*** Opening of SOURCE MATERIAL ***

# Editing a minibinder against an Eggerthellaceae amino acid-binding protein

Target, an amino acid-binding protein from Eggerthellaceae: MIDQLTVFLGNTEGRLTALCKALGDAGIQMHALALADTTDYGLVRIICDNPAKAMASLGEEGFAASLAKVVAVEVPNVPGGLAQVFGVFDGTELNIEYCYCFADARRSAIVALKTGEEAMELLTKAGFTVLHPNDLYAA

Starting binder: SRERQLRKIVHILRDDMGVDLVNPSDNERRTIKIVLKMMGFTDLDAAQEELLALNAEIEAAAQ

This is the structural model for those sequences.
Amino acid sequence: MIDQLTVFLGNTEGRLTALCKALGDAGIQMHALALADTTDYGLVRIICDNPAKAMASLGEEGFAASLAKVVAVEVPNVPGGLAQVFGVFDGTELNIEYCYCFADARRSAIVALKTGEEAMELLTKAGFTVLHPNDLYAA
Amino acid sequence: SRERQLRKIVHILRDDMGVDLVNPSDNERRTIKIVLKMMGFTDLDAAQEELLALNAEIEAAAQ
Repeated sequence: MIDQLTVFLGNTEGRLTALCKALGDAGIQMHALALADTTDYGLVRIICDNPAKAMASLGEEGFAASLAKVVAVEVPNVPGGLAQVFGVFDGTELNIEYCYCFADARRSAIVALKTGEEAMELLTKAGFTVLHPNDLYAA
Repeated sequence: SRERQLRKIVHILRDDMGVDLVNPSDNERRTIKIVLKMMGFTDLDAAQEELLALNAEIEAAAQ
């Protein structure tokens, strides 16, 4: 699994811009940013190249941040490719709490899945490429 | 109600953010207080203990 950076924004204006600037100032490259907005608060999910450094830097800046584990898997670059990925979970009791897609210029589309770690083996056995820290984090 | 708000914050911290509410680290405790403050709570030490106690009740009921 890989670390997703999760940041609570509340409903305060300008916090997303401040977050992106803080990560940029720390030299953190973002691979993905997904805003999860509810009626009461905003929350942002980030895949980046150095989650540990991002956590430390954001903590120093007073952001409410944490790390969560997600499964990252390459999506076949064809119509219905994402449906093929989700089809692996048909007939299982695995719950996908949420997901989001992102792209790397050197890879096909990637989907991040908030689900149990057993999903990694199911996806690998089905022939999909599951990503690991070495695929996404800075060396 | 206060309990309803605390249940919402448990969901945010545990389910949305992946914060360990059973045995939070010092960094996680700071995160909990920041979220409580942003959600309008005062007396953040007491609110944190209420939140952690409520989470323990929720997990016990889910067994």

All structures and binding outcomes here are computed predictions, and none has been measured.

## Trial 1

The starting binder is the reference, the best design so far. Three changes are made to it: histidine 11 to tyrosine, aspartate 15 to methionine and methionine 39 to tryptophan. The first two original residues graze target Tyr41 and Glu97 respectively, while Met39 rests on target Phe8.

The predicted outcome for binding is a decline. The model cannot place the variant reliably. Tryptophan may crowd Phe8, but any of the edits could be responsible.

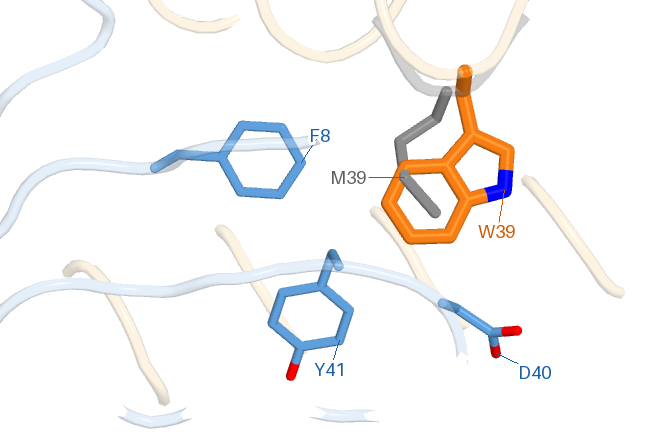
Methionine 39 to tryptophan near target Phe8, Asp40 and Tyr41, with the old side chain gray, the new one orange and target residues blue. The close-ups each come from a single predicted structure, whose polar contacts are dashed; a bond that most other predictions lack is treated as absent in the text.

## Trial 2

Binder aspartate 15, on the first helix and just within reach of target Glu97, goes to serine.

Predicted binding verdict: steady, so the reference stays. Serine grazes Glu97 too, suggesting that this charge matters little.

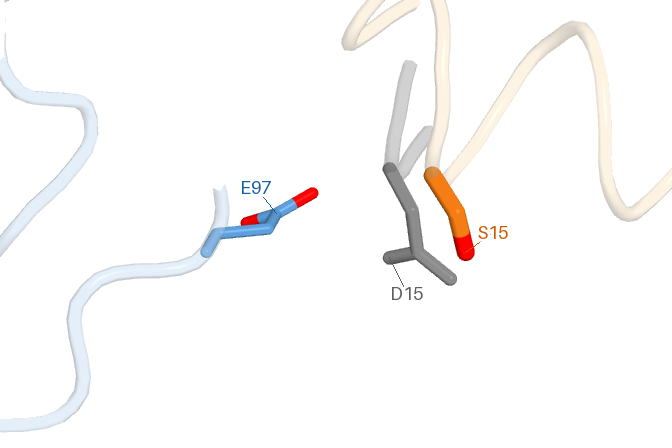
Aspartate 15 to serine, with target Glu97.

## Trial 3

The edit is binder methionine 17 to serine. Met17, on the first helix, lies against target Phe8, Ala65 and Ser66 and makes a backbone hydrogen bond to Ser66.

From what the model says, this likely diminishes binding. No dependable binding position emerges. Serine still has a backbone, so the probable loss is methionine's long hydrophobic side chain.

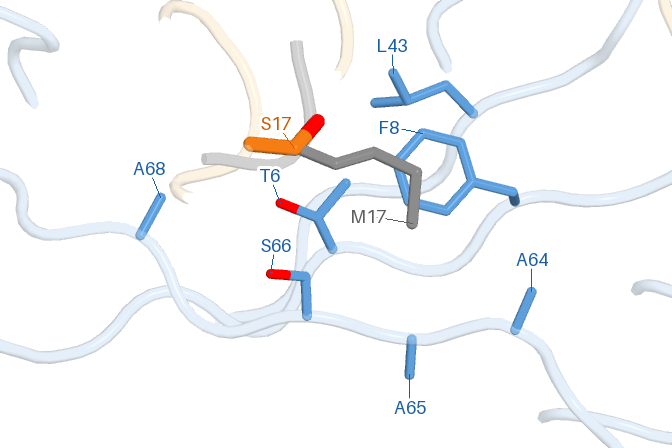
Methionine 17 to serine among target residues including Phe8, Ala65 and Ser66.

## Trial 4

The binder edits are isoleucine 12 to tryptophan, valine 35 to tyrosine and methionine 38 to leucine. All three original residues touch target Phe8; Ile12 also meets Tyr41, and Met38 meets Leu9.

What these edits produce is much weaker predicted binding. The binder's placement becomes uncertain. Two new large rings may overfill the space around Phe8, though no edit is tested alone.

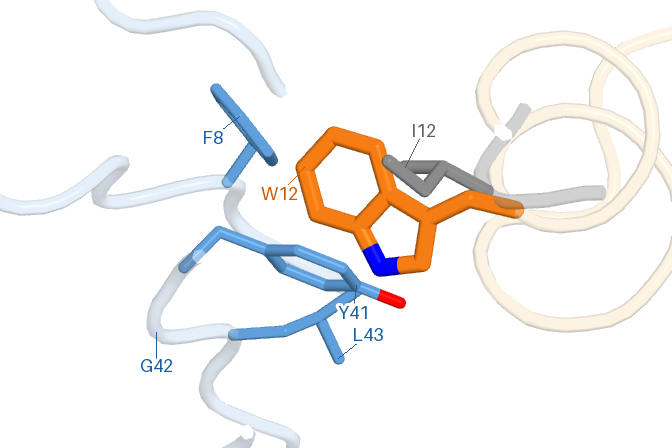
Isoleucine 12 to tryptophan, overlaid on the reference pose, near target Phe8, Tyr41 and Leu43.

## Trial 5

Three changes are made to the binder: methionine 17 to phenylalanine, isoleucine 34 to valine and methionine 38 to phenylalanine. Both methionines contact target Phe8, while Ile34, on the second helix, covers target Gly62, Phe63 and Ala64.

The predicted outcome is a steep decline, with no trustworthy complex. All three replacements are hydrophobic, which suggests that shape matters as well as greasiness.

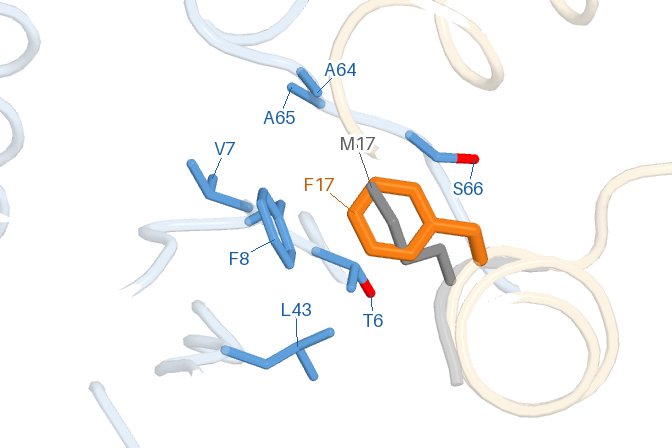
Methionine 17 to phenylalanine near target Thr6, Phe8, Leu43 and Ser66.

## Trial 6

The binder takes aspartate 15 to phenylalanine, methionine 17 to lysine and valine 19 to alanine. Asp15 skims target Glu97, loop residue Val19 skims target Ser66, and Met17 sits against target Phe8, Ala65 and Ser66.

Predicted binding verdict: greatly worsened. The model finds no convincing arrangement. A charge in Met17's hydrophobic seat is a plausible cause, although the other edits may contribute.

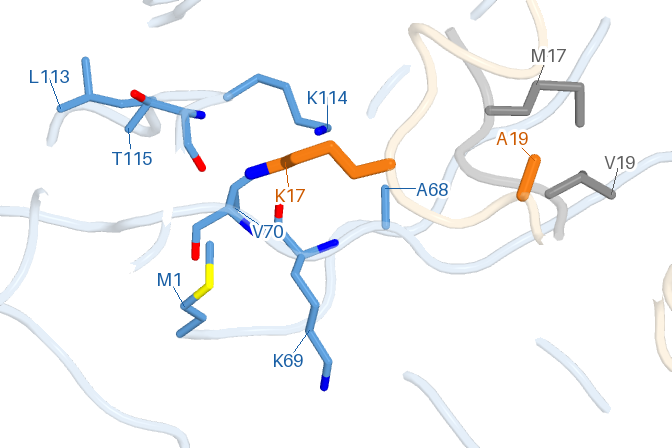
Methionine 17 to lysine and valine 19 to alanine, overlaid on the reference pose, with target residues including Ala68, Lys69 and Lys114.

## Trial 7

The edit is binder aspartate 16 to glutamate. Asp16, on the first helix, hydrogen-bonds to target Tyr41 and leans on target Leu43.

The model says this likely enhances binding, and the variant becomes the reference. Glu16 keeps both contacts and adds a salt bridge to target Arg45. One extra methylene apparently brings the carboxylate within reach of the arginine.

*** Close of SOURCE MATERIAL ***

**TASK TO CARRY OUT:** Go through the entries above and count each line that contains the string "Repeated". Reply only with the total.

**SOLUTION:** 2